--- Records for processing ---

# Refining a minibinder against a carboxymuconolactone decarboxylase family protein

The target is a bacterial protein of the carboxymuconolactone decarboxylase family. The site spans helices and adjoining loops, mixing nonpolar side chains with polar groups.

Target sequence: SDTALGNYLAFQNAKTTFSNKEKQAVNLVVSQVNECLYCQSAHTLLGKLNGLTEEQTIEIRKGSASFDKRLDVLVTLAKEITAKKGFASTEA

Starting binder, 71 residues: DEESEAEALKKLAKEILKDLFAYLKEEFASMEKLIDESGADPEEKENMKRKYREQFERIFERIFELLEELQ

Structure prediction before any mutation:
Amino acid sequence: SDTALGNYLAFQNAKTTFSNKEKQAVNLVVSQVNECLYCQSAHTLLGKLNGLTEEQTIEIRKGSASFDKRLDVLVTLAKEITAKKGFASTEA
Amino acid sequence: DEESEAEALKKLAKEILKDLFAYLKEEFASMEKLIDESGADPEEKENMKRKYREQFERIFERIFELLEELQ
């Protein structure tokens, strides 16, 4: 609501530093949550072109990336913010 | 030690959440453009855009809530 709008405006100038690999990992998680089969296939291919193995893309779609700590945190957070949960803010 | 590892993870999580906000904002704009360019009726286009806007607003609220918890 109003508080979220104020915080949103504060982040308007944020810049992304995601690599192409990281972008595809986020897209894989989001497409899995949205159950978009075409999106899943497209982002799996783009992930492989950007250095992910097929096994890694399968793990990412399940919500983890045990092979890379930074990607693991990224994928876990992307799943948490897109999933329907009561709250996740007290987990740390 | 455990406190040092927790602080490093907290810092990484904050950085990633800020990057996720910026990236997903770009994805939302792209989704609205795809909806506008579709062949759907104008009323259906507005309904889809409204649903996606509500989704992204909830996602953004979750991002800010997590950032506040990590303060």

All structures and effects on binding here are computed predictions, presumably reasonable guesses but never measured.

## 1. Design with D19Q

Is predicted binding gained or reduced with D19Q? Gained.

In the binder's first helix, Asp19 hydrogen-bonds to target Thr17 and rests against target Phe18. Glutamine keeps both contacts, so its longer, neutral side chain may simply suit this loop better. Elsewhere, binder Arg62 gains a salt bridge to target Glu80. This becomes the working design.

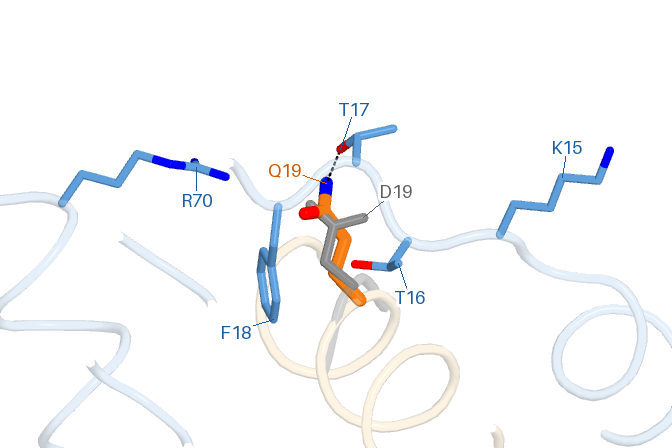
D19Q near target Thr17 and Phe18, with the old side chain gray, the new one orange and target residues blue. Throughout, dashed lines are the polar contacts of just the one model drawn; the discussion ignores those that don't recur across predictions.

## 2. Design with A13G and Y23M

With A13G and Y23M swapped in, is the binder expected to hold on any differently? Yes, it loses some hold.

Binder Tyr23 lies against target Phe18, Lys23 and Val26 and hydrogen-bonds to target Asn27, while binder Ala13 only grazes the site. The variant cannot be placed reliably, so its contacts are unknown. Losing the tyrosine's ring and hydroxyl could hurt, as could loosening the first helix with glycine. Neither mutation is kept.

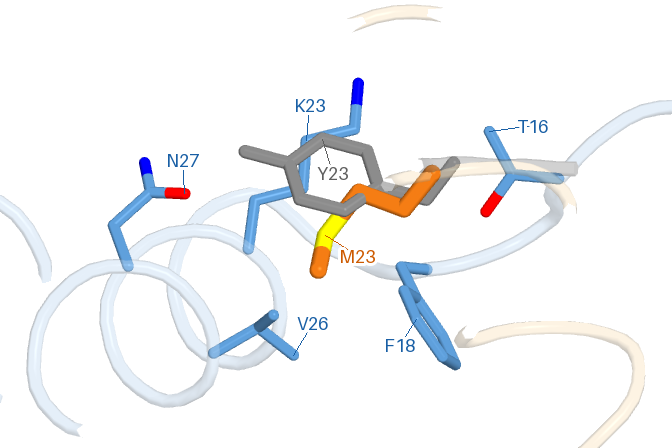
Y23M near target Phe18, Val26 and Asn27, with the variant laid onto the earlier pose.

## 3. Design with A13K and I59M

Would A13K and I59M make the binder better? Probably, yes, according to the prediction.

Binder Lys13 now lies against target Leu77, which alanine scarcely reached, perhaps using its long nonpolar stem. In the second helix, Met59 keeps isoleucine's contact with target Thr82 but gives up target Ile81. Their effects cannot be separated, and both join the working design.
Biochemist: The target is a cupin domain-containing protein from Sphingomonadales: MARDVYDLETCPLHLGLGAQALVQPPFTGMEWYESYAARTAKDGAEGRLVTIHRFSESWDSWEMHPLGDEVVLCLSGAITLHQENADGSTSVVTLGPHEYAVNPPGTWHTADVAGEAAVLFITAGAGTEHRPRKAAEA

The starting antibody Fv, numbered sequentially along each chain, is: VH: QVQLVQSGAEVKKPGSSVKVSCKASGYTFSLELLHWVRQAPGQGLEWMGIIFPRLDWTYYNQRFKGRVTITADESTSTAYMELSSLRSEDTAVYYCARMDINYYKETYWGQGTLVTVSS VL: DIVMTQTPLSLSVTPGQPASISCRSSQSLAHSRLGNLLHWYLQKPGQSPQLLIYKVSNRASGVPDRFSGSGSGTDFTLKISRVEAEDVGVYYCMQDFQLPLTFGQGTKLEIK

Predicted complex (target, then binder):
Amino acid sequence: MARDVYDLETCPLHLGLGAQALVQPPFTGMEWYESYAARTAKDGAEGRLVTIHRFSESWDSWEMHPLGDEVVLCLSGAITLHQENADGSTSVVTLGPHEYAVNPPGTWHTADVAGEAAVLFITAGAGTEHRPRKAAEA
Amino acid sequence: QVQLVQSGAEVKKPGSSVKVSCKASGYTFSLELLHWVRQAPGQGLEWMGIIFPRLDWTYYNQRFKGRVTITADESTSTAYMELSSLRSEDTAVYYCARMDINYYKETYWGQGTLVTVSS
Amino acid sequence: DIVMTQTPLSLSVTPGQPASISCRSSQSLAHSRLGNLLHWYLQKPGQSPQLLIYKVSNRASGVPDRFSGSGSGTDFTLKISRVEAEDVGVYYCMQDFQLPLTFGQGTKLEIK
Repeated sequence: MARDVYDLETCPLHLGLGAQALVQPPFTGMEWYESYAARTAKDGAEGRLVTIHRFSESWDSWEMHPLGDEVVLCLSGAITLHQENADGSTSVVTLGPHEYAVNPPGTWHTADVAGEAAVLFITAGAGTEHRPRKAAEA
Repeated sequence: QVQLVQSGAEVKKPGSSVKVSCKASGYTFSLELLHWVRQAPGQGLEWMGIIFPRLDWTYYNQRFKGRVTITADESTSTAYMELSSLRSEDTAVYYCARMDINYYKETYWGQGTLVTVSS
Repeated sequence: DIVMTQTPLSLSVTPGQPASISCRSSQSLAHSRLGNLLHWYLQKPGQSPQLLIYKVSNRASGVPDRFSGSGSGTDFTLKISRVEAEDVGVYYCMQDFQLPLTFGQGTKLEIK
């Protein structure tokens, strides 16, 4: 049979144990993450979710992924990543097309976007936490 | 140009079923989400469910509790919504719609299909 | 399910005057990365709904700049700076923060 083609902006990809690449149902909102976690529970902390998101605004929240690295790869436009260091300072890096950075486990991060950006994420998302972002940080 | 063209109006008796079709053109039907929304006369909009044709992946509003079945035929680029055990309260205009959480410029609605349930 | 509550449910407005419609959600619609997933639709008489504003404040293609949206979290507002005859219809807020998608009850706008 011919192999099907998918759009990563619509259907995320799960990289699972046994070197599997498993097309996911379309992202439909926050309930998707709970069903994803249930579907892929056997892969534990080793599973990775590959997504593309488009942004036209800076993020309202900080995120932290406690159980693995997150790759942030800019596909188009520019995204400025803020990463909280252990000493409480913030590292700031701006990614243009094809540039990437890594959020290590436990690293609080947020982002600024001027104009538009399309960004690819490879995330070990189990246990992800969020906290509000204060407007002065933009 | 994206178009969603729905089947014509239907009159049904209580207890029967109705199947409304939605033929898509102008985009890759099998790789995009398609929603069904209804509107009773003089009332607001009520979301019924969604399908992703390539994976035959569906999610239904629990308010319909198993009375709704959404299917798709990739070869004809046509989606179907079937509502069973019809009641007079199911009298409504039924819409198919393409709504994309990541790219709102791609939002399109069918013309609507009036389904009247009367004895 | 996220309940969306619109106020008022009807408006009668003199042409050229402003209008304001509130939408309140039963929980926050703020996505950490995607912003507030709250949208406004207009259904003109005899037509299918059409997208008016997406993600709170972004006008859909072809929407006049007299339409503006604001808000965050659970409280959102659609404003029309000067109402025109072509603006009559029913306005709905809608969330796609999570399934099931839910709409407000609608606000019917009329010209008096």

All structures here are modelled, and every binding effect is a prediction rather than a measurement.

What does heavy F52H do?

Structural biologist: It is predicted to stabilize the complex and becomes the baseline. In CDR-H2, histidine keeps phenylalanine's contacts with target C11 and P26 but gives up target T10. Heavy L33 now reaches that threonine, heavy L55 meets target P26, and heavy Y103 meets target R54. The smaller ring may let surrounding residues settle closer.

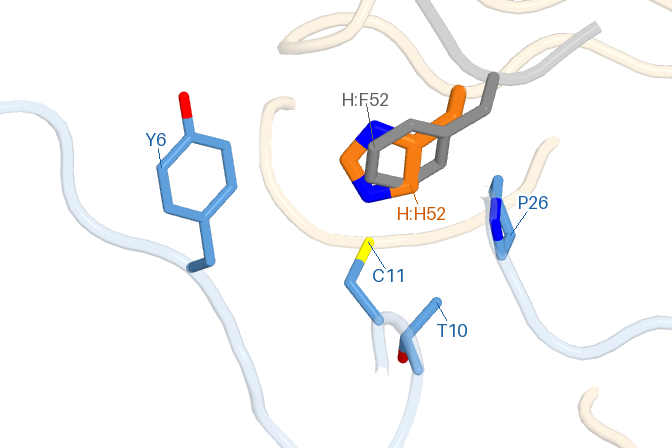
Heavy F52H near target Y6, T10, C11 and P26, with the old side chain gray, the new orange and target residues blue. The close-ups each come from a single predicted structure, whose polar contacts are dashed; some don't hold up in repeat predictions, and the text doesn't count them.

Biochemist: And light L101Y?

---

- **Work required**
Scan the records above for the lines holding "## 1. Design with D19Q" and "In the binder's". Transcribe those two and every line between them word for word, and no others.

- **Response to this task**
## 1. Design with D19Q

Is predicted binding gained or reduced with D19Q? Gained.

In the binder's first helix, Asp19 hydrogen-bonds to target Thr17 and rests against target Phe18. Glutamine keeps both contacts, so its longer, neutral side chain may simply suit this loop better. Elsewhere, binder Arg62 gains a salt bridge to target Glu80. This becomes the working design.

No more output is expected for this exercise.